**Work required**. Retype exactly the span of lines below from the one with "Carrying these swaps, the" through the one with "Phe56 to His and". Do not include pictures.

Materials provided Block Start

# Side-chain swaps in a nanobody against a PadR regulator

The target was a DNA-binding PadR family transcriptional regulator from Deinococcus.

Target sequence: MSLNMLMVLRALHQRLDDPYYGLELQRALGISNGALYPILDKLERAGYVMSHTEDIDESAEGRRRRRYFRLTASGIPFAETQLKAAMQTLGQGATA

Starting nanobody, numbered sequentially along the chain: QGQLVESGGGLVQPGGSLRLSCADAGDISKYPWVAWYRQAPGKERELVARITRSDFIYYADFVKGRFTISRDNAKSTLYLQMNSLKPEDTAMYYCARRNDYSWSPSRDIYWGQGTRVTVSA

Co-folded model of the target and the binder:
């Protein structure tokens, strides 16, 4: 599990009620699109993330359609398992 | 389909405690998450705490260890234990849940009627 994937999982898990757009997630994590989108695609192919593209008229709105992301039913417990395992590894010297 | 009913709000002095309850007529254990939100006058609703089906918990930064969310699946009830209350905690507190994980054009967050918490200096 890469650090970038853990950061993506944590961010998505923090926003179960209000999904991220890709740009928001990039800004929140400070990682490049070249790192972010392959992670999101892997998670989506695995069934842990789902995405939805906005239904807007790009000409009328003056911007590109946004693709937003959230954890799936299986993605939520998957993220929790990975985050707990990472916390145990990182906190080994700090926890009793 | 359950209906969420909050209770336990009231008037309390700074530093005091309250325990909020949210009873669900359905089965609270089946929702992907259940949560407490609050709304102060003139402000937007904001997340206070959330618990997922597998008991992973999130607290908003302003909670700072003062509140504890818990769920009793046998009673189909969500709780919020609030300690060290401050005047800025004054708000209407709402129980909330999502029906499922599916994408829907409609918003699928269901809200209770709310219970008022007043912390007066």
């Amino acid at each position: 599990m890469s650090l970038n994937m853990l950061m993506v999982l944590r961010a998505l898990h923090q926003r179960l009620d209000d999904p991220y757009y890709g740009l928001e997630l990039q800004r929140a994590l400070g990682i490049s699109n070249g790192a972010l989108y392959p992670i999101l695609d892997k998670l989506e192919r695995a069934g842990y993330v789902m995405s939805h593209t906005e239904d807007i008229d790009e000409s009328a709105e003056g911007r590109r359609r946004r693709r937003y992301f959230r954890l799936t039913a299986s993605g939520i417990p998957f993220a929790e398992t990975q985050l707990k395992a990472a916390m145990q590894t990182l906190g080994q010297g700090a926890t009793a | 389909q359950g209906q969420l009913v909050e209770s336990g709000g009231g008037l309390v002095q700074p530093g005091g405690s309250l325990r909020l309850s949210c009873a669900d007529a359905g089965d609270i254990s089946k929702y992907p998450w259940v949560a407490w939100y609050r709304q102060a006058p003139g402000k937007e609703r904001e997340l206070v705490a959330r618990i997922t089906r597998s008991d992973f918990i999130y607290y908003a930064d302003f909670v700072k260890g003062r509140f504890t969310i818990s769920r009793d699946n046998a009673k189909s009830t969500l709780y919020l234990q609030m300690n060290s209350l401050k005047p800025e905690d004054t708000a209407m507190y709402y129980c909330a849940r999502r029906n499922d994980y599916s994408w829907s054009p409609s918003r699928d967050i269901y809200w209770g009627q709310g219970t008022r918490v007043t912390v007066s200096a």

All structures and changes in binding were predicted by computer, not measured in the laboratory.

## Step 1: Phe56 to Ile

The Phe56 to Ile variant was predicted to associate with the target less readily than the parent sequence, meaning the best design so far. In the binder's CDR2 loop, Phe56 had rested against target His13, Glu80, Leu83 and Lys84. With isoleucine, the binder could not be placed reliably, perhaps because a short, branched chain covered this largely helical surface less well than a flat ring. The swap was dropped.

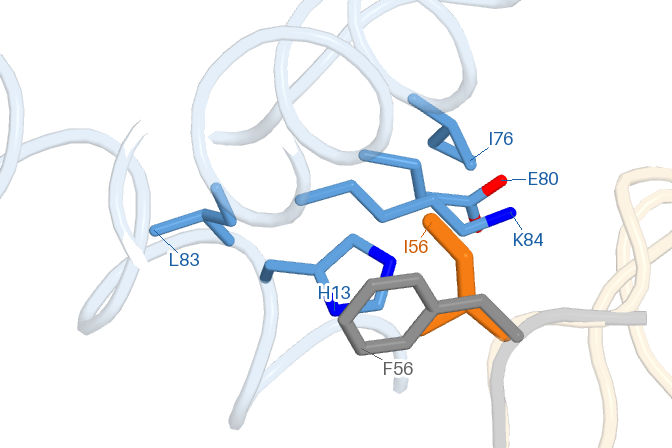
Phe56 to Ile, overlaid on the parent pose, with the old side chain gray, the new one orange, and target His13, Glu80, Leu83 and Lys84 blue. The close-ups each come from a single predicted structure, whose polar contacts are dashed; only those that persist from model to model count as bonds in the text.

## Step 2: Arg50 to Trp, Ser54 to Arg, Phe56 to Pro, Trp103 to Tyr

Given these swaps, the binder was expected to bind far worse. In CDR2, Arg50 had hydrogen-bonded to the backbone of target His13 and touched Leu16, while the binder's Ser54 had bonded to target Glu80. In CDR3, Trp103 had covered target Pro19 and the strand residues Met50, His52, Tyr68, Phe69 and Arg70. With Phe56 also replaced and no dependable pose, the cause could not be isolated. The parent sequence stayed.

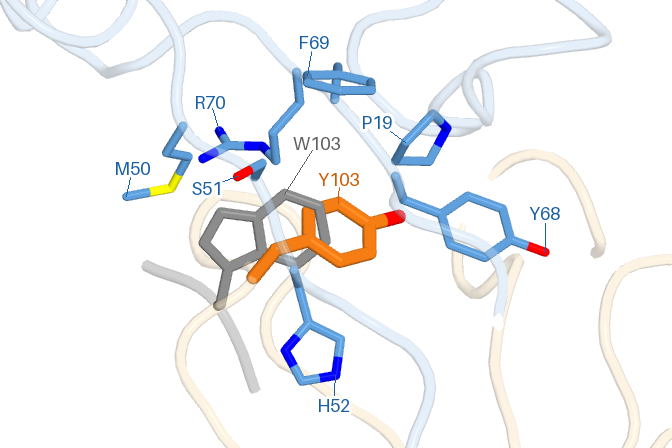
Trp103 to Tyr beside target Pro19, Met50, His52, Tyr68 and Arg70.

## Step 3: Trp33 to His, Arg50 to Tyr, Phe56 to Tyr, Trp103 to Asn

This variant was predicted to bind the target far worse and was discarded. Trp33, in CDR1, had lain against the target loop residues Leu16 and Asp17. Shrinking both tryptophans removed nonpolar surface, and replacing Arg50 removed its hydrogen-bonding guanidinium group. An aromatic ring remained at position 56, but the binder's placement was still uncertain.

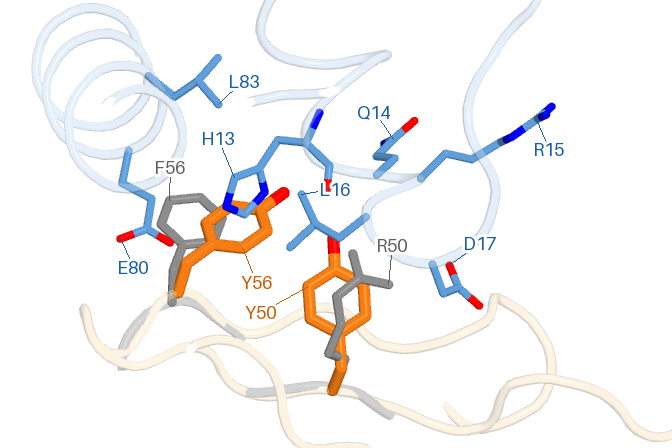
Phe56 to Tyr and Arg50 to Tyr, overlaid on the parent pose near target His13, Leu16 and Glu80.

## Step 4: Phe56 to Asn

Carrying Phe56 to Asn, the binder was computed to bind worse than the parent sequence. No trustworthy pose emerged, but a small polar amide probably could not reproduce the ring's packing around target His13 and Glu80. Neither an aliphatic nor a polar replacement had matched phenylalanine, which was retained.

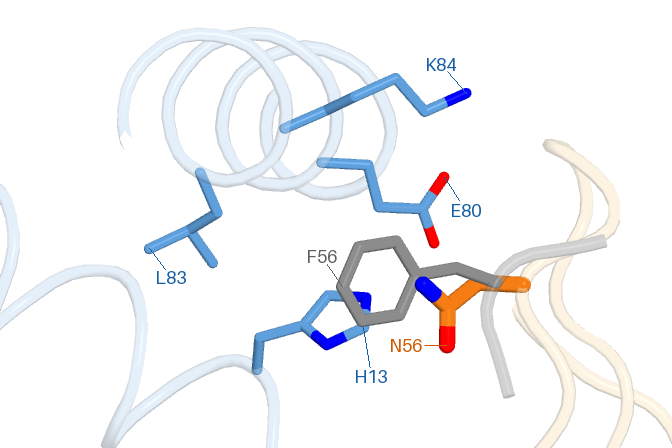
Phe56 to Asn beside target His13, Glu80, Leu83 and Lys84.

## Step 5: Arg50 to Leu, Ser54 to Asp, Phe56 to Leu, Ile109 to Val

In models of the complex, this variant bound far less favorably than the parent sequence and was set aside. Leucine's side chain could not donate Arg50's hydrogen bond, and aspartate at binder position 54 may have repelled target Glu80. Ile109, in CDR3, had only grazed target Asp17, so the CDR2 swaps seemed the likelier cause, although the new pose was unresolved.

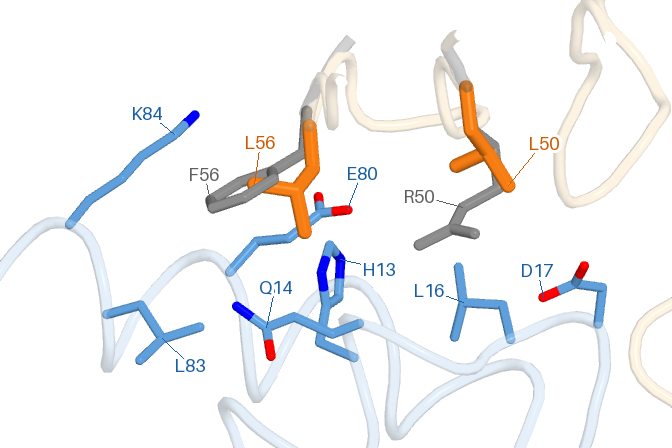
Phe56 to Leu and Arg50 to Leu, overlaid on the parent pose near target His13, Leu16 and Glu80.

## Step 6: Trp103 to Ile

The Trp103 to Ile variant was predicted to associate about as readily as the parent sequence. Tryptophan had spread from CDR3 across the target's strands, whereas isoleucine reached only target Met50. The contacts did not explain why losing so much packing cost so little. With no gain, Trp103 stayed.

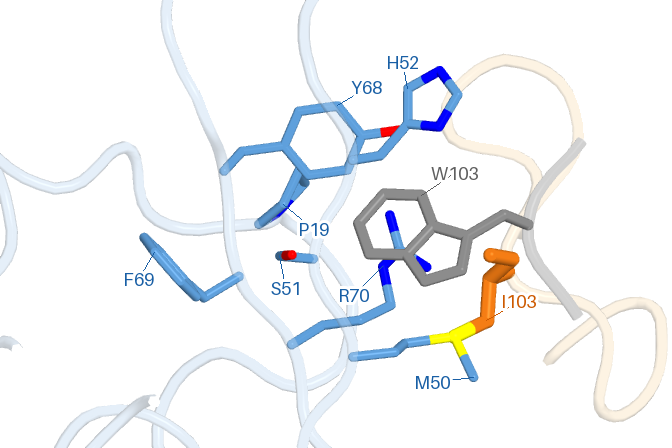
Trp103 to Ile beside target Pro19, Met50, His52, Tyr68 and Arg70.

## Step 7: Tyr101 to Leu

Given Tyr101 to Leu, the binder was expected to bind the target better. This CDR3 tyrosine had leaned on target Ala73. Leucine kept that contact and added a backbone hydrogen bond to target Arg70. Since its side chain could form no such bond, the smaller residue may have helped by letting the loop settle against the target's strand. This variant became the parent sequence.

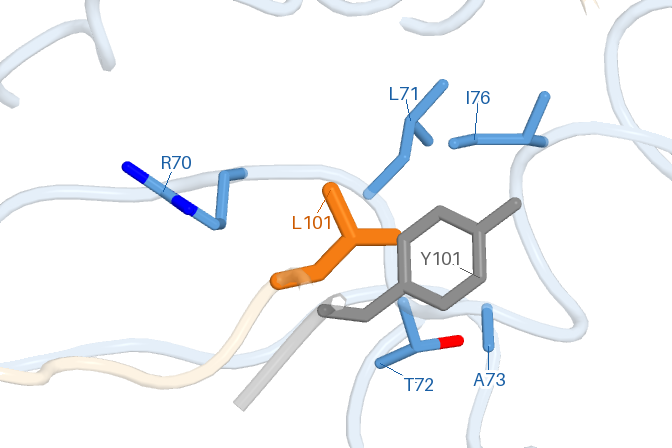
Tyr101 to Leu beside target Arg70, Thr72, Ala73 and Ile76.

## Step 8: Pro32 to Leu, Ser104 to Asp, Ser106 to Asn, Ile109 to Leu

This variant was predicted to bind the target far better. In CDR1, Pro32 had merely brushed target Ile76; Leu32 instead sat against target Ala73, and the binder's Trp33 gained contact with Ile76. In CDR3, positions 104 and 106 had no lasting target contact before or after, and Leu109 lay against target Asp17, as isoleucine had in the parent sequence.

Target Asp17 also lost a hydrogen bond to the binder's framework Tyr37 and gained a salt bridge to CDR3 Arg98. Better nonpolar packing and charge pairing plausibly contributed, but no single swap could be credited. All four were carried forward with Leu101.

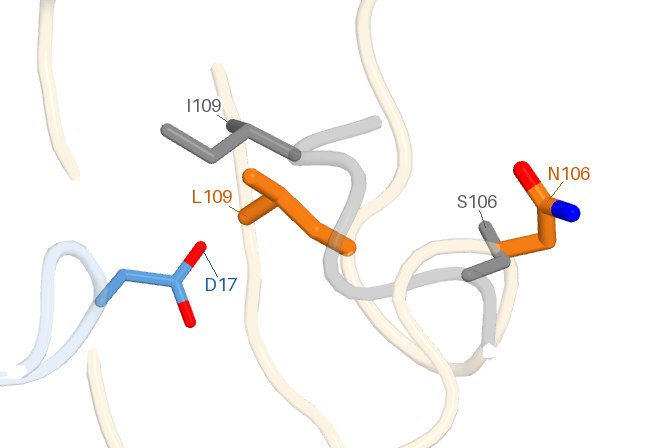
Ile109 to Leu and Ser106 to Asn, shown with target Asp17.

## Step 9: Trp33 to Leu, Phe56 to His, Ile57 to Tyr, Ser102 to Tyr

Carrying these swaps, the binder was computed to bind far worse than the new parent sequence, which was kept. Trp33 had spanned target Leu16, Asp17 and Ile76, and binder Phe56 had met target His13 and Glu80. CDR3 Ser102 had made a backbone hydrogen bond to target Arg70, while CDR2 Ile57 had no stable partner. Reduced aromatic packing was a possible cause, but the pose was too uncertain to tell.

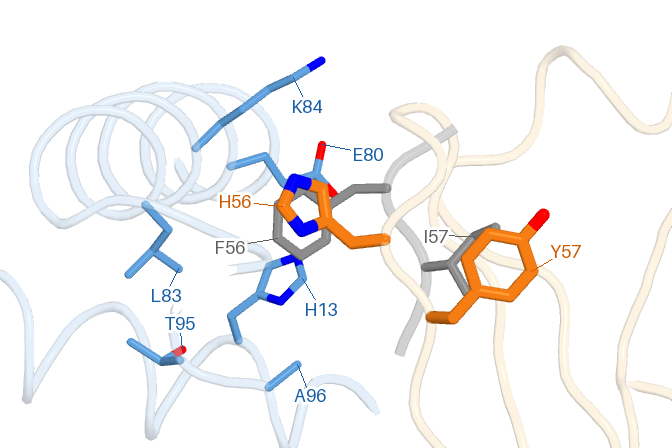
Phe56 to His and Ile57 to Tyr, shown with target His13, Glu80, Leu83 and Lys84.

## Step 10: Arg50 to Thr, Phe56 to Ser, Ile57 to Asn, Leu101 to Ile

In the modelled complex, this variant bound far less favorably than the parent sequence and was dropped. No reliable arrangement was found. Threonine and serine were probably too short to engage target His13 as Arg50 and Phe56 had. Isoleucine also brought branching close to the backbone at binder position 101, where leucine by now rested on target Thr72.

Materials provided Block End

**Task solution**.
Carrying these swaps, the binder was computed to bind far worse than the new parent sequence, which was kept. Trp33 had spanned target Leu16, Asp17 and Ile76, and binder Phe56 had met target His13 and Glu80. CDR3 Ser102 had made a backbone hydrogen bond to target Arg70, while CDR2 Ile57 had no stable partner. Reduced aromatic packing was a possible cause, but the pose was too uncertain to tell.

Phe56 to His and Ile57 to Tyr, shown with target His13, Glu80, Leu83 and Lys84.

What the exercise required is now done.